--- SUPPLIED MATERIAL Enclosed Below ---
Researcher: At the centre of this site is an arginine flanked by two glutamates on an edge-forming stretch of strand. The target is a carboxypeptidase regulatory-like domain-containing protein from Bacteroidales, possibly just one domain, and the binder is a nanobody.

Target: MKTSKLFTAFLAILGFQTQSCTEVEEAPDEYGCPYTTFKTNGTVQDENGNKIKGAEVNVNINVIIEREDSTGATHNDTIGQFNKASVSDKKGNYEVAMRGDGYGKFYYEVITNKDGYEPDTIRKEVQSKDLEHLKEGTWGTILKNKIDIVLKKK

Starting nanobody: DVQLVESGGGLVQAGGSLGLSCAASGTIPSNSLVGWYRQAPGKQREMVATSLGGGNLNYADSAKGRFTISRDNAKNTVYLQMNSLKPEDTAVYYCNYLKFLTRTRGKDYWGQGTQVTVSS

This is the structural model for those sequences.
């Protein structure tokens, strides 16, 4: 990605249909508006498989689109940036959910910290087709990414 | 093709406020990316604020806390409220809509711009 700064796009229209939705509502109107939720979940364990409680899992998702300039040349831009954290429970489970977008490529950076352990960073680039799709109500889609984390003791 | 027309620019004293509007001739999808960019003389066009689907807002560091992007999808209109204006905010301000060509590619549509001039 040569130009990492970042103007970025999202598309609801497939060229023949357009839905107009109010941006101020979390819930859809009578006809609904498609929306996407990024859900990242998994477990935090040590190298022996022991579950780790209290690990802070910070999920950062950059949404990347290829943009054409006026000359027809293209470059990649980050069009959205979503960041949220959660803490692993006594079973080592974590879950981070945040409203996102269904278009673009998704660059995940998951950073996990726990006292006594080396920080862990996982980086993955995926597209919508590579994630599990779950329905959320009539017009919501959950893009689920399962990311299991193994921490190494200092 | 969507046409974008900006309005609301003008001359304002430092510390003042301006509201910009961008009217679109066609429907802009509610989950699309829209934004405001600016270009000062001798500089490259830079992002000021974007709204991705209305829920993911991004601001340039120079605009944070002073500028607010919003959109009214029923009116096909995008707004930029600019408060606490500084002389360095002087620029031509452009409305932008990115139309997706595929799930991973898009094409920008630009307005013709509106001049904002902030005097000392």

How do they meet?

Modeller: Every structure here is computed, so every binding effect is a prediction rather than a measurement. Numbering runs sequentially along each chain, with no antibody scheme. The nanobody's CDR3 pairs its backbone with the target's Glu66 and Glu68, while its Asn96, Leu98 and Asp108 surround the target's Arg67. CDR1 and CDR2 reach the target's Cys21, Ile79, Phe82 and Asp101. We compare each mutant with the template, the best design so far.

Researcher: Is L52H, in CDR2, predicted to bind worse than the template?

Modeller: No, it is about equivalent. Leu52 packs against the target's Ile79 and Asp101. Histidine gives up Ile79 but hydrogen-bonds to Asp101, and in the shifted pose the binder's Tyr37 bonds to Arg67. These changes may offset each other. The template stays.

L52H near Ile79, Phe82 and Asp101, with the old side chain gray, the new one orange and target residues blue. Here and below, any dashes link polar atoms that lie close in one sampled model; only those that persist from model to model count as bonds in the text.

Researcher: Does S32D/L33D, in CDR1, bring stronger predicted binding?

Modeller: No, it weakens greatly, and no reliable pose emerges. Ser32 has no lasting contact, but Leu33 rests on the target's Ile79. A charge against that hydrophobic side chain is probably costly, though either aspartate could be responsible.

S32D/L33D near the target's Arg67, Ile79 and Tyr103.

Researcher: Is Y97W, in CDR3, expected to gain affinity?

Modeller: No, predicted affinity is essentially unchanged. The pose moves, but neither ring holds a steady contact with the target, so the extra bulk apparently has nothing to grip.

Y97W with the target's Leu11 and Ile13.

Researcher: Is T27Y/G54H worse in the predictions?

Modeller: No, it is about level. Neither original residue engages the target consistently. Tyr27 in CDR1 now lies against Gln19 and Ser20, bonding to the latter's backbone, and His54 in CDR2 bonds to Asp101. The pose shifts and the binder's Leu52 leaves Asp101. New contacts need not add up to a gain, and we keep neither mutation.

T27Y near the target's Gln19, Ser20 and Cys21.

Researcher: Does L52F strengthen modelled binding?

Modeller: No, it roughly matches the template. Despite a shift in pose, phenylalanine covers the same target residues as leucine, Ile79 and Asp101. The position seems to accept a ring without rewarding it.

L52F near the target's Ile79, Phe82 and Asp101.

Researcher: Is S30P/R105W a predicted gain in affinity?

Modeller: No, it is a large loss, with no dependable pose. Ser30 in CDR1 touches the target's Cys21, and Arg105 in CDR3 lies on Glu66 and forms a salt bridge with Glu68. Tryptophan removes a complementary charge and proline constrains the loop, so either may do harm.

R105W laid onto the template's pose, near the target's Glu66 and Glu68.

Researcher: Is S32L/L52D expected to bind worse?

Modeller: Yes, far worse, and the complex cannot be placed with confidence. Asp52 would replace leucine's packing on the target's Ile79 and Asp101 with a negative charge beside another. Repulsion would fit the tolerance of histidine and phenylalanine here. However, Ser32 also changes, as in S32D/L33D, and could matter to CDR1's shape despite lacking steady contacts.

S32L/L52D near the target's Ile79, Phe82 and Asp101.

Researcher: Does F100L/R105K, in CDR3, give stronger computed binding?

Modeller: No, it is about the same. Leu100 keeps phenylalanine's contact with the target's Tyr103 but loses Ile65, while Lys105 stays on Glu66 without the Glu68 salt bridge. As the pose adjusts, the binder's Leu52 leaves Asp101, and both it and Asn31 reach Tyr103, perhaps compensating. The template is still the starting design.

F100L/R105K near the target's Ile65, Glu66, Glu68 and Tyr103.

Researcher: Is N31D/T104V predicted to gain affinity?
--- End of Enclosed SUPPLIED MATERIAL ---
> _AIM OF THE EXERCISE_
Repeat exactly, please, each line from the beginning of the data through the line with "This is the" in it, and only those lines.

> _FINAL ANSWER_
Researcher: At the centre of this site is an arginine flanked by two glutamates on an edge-forming stretch of strand. The target is a carboxypeptidase regulatory-like domain-containing protein from Bacteroidales, possibly just one domain, and the binder is a nanobody.

Target: MKTSKLFTAFLAILGFQTQSCTEVEEAPDEYGCPYTTFKTNGTVQDENGNKIKGAEVNVNINVIIEREDSTGATHNDTIGQFNKASVSDKKGNYEVAMRGDGYGKFYYEVITNKDGYEPDTIRKEVQSKDLEHLKEGTWGTILKNKIDIVLKKK

Starting nanobody: DVQLVESGGGLVQAGGSLGLSCAASGTIPSNSLVGWYRQAPGKQREMVATSLGGGNLNYADSAKGRFTISRDNAKNTVYLQMNSLKPEDTAVYYCNYLKFLTRTRGKDYWGQGTQVTVSS

This is the structural model for those sequences.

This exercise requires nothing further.